Chile’s Housing Energy Rating

When you buy a new appliance, such as a fridge or washing machine, it is common practice to at least consider the energy consumption label. No one wants to buy a fridge with a “C” label.

When you buy a new car, most people will at least ask what the fuel consumption is per kilometer (nowadays new cars have an energy lable).

So why don’t we demand the same information when we buy (or build) a house?

This is one of the biggest investments we will make in our lifetime, yet we don’t take into consideration the operational costs over that lifetime. What may seem “cheap” today, may be expensive when we consider heating costs over a 20/30 year period.

It is also important to take into account the impact that poor building standards have on health and living standards. Chilean cities in winter are plagued with terrible air conditions, so extreme that children are not able to play sports at school and hospitals are overrun with people with respiratory problems. This situation would be so different if we built quality houses that don´t require excessive energy consumption for heating purposes.  It is also important to understand that discussions around the burning of (often wet) firewood or alternative fuels are still focused on the symptoms of the problem. The “disease” is something else completely.

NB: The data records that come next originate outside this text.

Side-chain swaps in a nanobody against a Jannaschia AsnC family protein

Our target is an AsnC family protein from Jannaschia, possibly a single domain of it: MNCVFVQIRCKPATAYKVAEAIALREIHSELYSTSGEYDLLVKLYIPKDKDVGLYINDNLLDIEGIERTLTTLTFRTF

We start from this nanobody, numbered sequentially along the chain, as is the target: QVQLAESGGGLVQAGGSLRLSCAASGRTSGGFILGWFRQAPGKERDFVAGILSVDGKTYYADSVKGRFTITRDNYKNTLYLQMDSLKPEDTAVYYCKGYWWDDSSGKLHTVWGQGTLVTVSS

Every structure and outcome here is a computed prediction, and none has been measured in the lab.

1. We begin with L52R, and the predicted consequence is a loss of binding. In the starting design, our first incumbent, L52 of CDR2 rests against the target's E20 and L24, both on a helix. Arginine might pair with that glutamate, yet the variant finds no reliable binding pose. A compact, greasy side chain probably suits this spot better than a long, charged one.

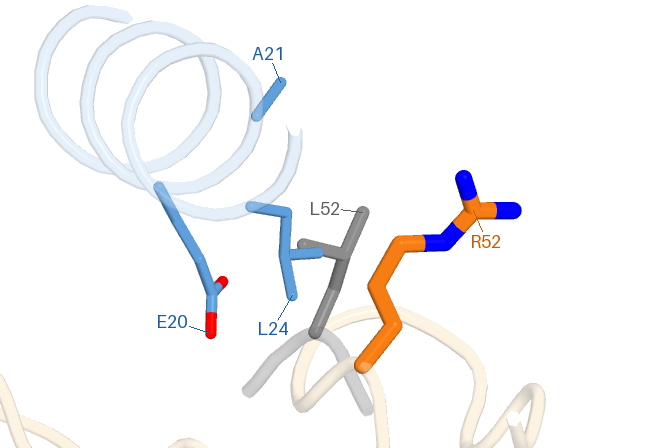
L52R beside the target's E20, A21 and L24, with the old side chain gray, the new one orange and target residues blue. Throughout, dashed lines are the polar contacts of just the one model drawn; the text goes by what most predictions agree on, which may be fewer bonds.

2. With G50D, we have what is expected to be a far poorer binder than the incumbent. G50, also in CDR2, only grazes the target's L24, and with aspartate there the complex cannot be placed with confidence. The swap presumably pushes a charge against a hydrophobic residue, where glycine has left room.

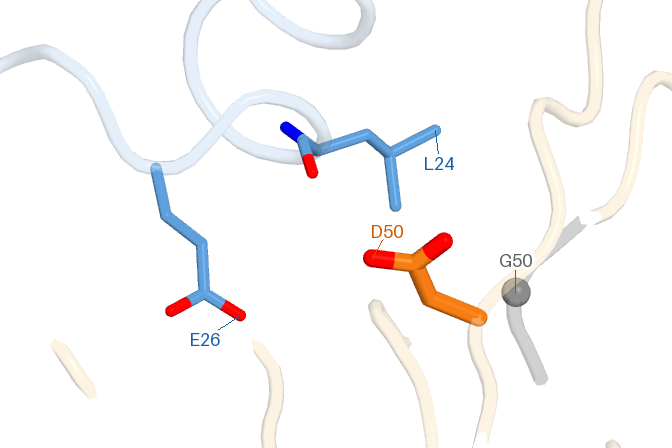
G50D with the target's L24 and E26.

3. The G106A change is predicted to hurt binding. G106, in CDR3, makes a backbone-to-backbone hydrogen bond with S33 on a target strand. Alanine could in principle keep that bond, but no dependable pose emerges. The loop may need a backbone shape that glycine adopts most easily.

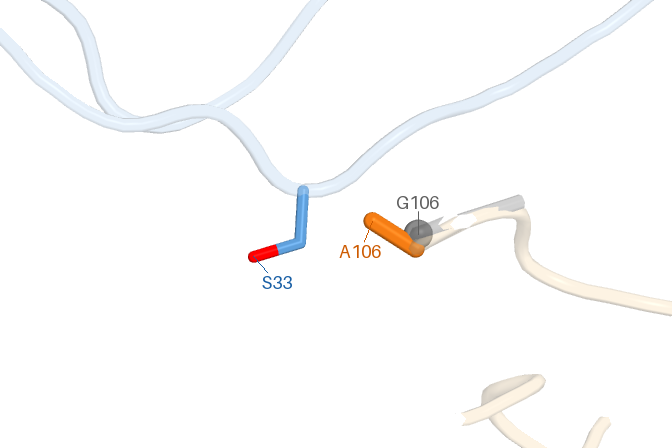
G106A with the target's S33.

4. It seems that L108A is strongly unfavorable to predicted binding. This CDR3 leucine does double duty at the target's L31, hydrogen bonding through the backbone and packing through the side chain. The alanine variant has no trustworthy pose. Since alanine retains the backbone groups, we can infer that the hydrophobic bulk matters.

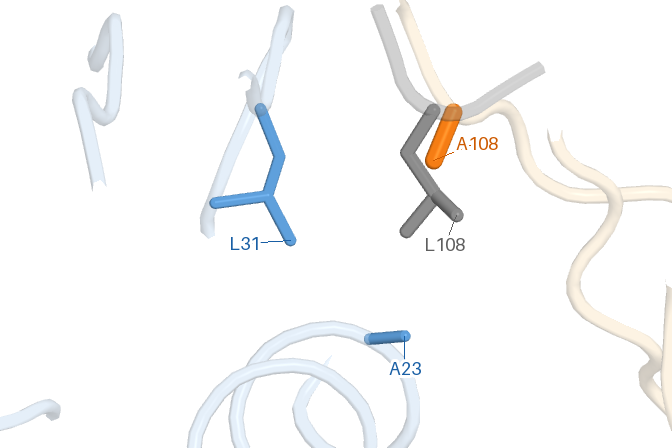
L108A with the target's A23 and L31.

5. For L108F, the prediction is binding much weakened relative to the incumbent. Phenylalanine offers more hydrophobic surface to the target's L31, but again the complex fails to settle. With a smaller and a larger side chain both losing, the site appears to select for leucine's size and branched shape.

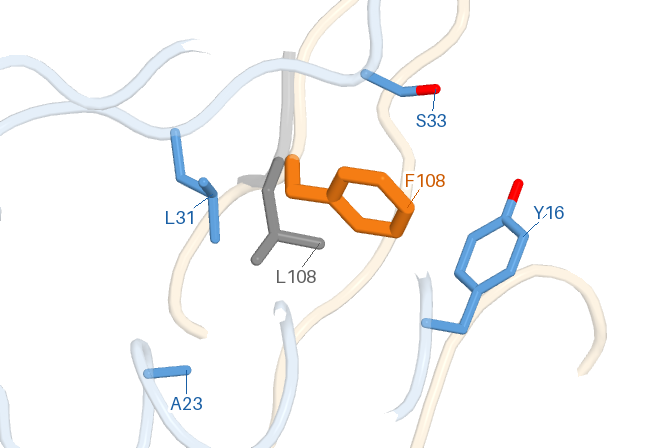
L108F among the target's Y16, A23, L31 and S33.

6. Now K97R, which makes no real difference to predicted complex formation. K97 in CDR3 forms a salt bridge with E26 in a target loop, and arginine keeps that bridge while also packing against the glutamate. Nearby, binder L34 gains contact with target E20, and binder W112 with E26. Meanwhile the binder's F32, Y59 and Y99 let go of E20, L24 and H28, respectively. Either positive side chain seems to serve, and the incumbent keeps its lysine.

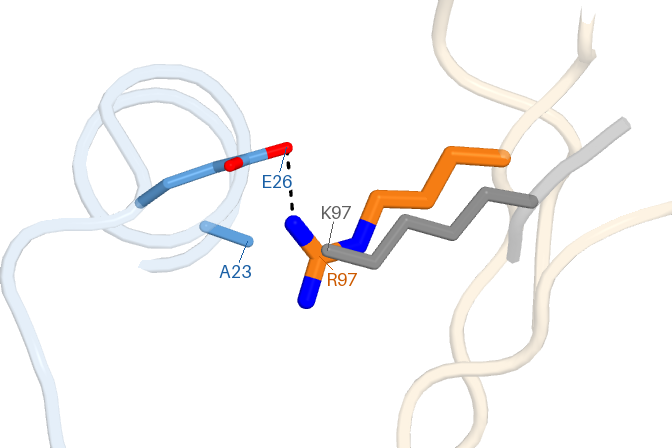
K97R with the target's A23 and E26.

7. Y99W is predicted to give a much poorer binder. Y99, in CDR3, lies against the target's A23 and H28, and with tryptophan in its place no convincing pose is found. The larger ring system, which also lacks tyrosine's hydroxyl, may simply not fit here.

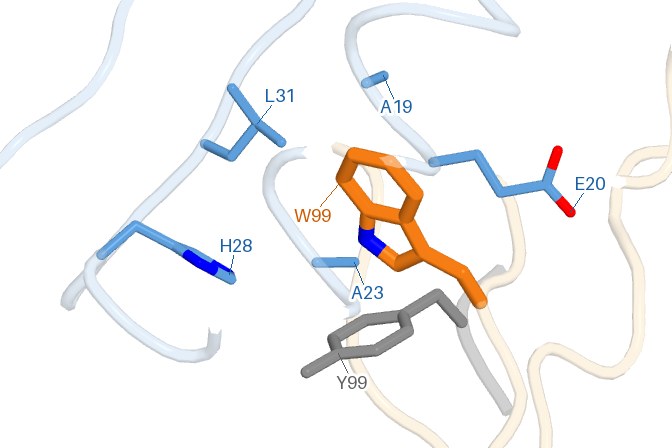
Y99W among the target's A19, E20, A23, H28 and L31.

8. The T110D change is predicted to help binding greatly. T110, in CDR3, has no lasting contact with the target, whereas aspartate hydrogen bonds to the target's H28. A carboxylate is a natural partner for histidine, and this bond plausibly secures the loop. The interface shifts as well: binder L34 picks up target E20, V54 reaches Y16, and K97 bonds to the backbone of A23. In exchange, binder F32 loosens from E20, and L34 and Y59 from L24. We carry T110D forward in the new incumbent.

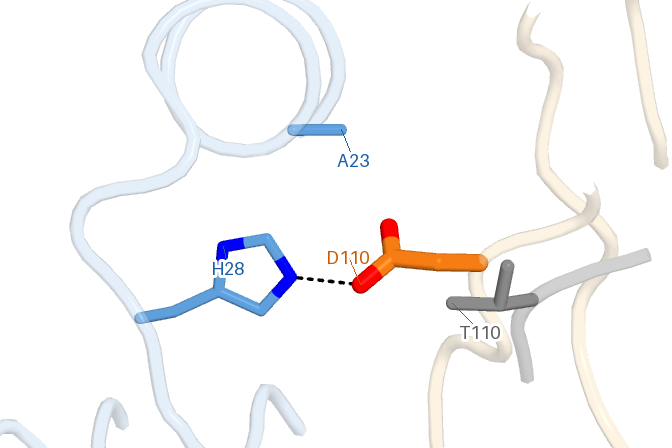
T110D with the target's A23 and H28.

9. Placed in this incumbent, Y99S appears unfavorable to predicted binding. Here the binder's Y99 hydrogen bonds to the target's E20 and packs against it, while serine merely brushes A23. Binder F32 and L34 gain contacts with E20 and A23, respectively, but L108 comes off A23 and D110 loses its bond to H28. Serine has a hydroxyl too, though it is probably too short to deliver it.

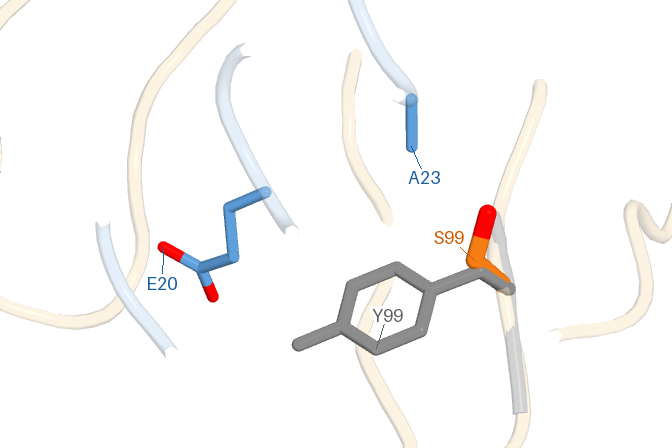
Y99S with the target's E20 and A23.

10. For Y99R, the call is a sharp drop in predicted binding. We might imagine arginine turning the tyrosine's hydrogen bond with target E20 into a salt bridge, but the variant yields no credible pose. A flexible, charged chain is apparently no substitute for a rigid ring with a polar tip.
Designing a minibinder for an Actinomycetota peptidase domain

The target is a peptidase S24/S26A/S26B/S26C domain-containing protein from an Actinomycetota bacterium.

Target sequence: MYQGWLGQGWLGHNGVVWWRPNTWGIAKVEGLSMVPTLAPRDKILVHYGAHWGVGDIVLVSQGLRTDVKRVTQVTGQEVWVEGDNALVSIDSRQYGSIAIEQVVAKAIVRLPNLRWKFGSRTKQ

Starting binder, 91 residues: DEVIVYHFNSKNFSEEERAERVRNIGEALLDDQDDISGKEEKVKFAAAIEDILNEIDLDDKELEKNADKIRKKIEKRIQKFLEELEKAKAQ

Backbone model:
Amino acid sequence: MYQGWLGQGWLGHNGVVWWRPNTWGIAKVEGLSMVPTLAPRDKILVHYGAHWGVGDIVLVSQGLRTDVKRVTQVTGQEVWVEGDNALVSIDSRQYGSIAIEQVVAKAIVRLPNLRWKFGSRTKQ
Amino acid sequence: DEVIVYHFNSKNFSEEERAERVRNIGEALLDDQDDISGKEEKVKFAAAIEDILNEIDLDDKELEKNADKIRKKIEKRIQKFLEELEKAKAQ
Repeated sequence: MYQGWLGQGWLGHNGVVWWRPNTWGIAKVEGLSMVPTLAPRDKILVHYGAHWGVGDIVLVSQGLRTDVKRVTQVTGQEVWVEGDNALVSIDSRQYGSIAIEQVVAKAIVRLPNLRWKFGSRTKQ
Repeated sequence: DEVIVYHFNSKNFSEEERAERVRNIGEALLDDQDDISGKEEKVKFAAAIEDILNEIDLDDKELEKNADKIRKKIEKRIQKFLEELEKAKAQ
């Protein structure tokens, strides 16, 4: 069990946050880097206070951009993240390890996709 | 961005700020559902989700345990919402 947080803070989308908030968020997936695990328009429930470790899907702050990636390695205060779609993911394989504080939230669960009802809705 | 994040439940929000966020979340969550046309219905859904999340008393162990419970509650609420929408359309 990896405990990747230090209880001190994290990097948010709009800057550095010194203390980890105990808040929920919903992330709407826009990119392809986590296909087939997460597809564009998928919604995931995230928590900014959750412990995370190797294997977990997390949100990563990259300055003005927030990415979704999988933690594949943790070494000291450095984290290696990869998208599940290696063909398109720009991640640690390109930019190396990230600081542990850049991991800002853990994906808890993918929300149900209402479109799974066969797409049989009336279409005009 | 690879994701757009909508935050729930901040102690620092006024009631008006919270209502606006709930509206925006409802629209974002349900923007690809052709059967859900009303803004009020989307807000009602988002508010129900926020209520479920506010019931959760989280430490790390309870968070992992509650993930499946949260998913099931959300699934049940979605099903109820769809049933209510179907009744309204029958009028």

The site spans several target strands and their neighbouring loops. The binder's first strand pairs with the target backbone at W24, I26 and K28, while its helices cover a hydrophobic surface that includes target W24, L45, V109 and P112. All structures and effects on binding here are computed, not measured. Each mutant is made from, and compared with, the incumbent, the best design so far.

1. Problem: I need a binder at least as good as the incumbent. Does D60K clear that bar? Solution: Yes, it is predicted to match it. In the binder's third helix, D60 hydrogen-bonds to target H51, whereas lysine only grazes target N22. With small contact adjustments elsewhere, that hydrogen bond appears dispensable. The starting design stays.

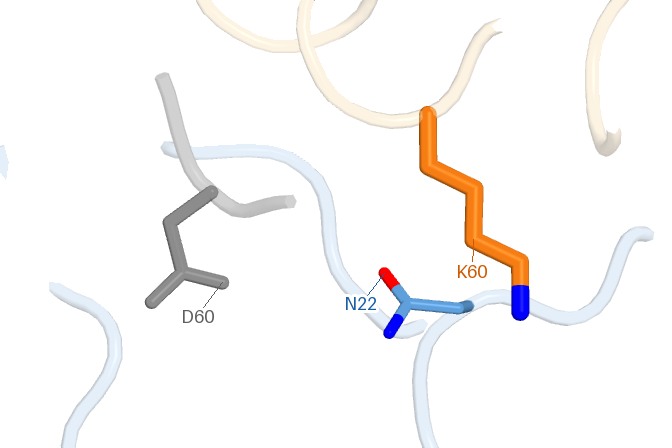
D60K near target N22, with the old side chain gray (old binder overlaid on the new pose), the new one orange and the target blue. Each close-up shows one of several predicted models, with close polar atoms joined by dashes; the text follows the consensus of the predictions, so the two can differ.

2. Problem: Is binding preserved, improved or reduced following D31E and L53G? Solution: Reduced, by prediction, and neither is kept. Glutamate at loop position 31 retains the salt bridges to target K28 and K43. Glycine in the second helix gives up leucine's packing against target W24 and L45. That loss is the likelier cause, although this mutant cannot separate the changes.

Thankfully the Chilean building standards (from an energy use perspective) are improving. However, the Housing Energy Rating (Calificación Energética de Viviendas) is still a voluntary system and is only compulsory for social housing.   

Apart from basing our house on the Passive House Standard, we will be certifying our house using the Chilean Housing Energy Rating (CEV), so I will tell you a little more about what it entails.

What is CEV?

The Housing Energy Rating (CEV) is a tool that allows you to measure and evaluate, in a standardized and objective manner, the overall energy performance of a home in Chile, taking into account appropriate parameters based on the national context. Measurement and evaluation of the CEV model provides indicators that allow the identification and comparison of the thermal performance and energy efficiency of homes. This has in turn lead to such indicators becoming differentiating elements (value added elements) at the time of purchasing a property. The system evaluates the dynamic interaction of the house with the climate of the area in which it is located, to then determine its energy performance. This translates into a Prequalification, when assessed at the stage of design, and Qualification, when applied once the home has been constructed. The energy performance is shown in a detailed report, as well as, through a label and seal.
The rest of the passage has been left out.